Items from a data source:
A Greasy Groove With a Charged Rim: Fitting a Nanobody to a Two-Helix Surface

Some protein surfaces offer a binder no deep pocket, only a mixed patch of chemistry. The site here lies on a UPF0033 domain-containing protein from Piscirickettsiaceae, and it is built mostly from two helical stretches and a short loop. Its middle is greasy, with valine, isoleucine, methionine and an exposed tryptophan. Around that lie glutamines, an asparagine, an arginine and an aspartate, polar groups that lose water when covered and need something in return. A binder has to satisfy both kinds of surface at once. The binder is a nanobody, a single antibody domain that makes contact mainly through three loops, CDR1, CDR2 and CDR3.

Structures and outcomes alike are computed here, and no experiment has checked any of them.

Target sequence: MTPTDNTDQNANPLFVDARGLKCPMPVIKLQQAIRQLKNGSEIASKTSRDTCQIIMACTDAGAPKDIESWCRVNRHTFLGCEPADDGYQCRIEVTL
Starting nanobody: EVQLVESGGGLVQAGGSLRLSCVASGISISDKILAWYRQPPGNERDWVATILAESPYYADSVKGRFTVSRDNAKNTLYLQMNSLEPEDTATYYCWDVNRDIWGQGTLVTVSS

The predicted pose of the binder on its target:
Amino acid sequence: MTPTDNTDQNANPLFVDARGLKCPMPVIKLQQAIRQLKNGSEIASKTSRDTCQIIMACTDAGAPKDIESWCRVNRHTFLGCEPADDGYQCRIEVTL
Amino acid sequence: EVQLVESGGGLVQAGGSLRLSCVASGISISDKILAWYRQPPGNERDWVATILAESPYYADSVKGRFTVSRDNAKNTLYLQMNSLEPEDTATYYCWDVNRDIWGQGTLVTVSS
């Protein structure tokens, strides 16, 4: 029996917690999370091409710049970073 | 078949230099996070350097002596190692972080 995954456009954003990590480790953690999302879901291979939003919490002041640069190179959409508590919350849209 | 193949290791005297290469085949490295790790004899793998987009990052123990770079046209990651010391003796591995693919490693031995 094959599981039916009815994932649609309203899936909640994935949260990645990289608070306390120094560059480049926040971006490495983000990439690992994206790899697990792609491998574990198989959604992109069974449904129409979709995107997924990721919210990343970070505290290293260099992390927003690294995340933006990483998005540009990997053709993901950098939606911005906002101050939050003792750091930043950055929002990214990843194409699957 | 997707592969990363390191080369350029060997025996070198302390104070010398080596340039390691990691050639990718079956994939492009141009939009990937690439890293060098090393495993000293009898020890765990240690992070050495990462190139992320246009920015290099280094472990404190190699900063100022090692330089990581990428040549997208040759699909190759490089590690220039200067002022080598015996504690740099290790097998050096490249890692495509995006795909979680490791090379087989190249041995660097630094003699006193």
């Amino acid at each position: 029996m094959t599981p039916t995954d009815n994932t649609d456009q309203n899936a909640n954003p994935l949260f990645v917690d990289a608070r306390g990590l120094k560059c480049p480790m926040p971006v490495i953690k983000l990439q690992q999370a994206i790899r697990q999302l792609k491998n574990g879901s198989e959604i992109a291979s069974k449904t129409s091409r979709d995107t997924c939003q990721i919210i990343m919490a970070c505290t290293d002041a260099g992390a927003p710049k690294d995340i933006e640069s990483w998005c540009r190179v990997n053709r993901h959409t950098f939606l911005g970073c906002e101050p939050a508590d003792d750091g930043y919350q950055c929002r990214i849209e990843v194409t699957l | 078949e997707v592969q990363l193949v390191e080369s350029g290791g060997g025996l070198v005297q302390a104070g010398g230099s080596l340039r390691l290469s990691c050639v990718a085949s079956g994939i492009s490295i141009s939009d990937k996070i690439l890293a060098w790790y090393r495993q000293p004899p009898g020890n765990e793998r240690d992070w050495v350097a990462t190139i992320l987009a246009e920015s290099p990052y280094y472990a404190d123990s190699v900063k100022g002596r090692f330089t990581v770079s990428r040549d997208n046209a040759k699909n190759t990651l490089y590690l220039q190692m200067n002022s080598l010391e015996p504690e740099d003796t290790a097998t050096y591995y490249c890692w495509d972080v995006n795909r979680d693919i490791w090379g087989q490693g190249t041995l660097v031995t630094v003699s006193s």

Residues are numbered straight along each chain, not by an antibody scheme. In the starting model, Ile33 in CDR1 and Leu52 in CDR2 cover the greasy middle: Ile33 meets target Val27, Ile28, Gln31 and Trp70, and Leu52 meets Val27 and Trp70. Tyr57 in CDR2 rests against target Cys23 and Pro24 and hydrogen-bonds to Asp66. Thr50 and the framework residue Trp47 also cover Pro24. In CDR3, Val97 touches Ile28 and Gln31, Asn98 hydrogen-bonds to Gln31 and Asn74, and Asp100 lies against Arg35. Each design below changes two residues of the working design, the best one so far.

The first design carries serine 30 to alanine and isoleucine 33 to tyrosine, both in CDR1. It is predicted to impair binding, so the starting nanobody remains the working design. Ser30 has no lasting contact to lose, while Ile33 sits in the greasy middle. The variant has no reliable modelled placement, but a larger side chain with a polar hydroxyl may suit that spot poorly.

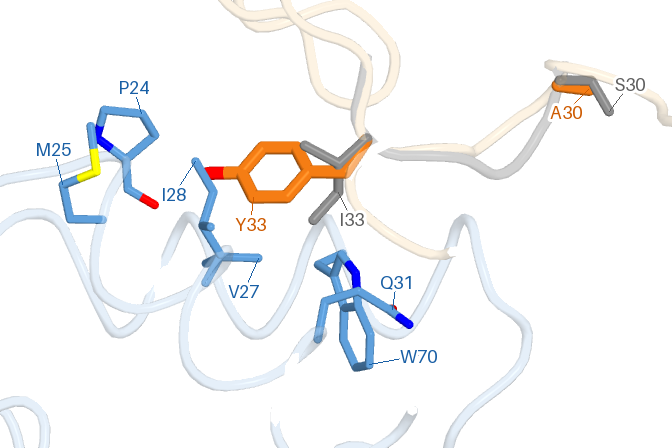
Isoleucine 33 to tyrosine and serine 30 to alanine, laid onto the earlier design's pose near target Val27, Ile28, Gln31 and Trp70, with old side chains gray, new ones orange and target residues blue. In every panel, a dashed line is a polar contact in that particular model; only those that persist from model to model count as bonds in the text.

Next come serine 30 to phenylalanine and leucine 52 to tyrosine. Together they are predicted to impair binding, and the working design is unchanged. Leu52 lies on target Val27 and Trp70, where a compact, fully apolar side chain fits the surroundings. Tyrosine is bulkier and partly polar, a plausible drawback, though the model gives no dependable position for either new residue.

...

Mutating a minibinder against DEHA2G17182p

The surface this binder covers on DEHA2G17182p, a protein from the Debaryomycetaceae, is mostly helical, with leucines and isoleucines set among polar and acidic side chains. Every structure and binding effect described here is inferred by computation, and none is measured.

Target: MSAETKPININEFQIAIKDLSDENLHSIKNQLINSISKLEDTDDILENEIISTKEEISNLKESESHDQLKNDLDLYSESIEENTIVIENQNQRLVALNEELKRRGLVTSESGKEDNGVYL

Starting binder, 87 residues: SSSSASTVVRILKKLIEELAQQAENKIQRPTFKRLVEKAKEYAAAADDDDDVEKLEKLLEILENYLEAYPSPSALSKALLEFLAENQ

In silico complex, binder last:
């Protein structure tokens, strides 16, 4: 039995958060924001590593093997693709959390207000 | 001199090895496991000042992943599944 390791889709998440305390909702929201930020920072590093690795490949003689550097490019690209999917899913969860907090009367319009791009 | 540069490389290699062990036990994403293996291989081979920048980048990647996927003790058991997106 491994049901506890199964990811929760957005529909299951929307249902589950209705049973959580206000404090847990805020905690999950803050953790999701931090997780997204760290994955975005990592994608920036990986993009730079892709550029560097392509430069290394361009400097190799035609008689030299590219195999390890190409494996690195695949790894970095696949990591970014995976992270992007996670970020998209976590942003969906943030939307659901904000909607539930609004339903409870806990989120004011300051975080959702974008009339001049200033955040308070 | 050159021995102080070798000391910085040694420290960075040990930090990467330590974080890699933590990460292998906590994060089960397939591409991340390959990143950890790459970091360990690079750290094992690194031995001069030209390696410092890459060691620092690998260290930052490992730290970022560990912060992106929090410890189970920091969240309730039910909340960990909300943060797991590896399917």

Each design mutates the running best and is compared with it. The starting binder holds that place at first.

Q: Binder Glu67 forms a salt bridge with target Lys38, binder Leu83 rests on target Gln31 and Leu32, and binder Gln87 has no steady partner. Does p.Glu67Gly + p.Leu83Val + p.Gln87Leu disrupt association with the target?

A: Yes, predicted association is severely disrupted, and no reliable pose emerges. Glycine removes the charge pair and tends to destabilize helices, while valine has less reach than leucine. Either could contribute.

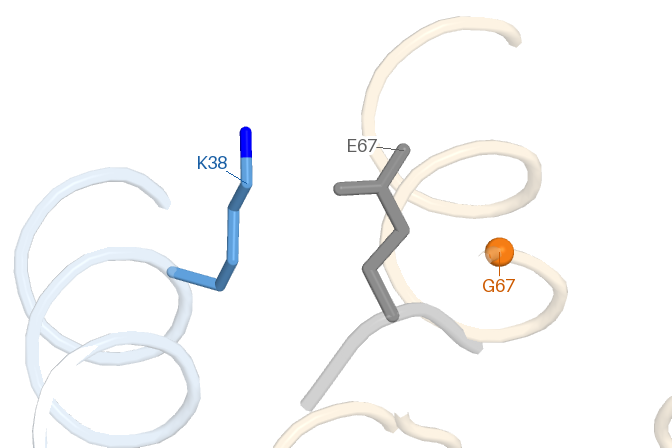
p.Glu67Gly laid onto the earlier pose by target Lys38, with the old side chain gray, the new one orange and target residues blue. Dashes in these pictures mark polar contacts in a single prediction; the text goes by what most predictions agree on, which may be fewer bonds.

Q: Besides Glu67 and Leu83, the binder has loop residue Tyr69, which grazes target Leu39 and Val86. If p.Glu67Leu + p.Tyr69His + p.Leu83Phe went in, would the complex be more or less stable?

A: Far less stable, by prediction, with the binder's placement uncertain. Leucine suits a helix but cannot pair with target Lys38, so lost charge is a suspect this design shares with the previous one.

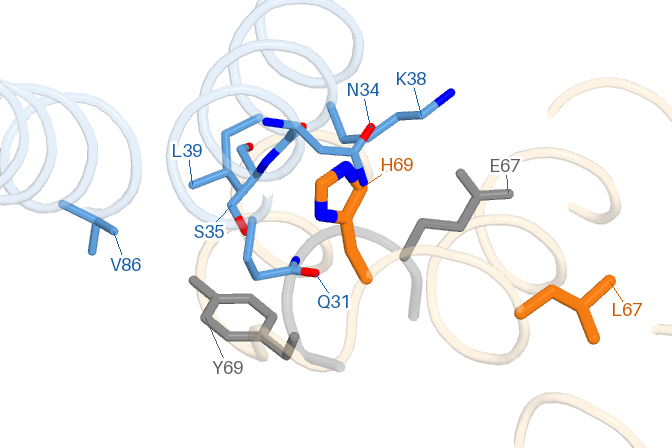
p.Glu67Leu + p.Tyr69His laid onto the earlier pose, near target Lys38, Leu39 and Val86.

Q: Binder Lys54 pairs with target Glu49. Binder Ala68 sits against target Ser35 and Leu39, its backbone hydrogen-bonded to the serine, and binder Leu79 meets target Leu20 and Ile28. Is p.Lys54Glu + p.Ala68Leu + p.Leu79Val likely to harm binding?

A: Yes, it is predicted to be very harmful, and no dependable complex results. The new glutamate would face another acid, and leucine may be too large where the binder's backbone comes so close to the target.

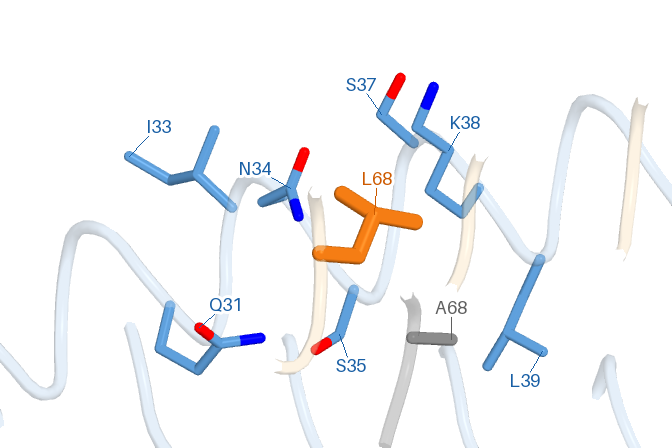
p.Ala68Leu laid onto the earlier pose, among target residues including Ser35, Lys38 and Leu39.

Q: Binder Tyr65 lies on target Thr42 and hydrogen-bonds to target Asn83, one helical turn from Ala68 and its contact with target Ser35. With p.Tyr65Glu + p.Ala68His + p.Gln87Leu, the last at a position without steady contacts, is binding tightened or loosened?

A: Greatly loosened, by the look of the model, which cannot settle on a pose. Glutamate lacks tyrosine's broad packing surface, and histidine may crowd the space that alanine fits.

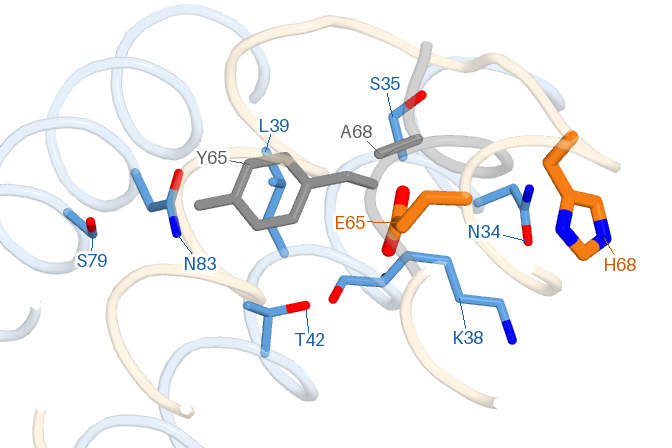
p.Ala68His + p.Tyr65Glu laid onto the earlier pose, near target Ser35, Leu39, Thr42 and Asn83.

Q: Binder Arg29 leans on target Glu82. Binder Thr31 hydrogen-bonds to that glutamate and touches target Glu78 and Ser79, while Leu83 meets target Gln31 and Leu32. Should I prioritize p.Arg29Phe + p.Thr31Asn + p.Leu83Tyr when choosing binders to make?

Exercise instructions - Your answer must be the lines above from the one holding "A: Far less" up to and including the one holding "Q: Binder Lys54", exact and with no pictures.

Output below -
A: Far less stable, by prediction, with the binder's placement uncertain. Leucine suits a helix but cannot pair with target Lys38, so lost charge is a suspect this design shares with the previous one.

p.Glu67Leu + p.Tyr69His laid onto the earlier pose, near target Lys38, Leu39 and Val86.

Q: Binder Lys54 pairs with target Glu49. Binder Ala68 sits against target Ser35 and Leu39, its backbone hydrogen-bonded to the serine, and binder Leu79 meets target Leu20 and Ile28. Is p.Lys54Glu + p.Ala68Leu + p.Leu79Val likely to harm binding?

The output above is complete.